Work instruction ->
Look through the records below, and whenever a line contains "that", copy it.

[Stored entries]
▼

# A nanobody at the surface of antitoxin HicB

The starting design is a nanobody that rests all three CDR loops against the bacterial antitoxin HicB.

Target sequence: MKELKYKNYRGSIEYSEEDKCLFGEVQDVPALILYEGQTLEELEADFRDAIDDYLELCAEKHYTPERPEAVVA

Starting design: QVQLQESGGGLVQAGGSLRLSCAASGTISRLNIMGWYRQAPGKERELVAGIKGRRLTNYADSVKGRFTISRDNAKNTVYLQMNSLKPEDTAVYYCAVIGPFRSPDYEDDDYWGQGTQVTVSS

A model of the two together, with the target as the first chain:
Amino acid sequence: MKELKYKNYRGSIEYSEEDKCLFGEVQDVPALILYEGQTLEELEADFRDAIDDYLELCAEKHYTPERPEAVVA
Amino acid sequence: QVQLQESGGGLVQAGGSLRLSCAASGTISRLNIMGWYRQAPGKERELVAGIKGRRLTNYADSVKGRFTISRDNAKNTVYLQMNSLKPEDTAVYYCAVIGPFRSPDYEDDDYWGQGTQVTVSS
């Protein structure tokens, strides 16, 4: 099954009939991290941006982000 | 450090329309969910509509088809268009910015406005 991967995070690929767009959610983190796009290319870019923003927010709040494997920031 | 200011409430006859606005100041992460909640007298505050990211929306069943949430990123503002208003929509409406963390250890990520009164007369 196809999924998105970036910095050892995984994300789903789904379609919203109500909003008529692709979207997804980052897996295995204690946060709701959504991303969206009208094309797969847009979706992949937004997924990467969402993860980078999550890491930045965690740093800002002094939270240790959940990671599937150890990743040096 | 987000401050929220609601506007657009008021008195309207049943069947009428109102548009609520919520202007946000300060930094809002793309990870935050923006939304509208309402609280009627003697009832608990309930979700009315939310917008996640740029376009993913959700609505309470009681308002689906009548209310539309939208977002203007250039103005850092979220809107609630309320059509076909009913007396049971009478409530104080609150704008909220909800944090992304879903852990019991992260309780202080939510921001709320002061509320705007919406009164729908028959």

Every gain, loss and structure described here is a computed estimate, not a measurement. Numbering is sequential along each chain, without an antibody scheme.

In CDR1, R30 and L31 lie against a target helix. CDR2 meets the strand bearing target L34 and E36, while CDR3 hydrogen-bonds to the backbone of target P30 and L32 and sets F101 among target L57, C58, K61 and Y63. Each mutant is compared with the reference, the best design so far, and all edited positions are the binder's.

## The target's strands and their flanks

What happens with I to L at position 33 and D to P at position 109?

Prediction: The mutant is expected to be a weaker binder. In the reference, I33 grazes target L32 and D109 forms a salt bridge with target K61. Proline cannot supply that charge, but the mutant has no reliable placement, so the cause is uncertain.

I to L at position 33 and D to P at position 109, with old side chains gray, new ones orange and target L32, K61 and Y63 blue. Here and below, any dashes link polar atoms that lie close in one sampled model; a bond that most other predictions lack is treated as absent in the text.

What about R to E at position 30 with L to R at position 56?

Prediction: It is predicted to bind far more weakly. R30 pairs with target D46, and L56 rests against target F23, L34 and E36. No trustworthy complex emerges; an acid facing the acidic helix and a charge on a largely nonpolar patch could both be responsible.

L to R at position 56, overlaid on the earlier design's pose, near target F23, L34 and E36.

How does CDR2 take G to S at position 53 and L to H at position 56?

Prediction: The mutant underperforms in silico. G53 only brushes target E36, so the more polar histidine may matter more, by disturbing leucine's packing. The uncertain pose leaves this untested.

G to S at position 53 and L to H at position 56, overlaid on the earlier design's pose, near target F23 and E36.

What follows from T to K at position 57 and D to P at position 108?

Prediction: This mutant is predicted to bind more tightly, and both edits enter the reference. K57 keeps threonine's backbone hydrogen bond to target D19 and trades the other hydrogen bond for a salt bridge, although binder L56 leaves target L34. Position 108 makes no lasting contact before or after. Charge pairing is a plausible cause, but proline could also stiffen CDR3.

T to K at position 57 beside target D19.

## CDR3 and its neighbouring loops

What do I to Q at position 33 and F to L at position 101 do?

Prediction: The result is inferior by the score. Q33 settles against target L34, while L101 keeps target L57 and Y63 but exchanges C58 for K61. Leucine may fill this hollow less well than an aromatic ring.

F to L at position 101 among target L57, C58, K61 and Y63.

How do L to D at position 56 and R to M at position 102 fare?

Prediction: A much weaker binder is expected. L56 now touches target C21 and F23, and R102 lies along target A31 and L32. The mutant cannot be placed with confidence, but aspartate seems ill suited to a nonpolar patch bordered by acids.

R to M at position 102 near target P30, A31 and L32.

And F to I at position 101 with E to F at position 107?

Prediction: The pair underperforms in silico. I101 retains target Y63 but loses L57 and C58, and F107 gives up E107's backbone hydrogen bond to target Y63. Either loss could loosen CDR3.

▲

Output for this task ->
The starting design is a nanobody that rests all three CDR loops against the bacterial antitoxin HicB.
Prediction: The mutant is expected to be a weaker binder. In the reference, I33 grazes target L32 and D109 forms a salt bridge with target K61. Proline cannot supply that charge, but the mutant has no reliable placement, so the cause is uncertain.
I to L at position 33 and D to P at position 109, with old side chains gray, new ones orange and target L32, K61 and Y63 blue. Here and below, any dashes link polar atoms that lie close in one sampled model; a bond that most other predictions lack is treated as absent in the text.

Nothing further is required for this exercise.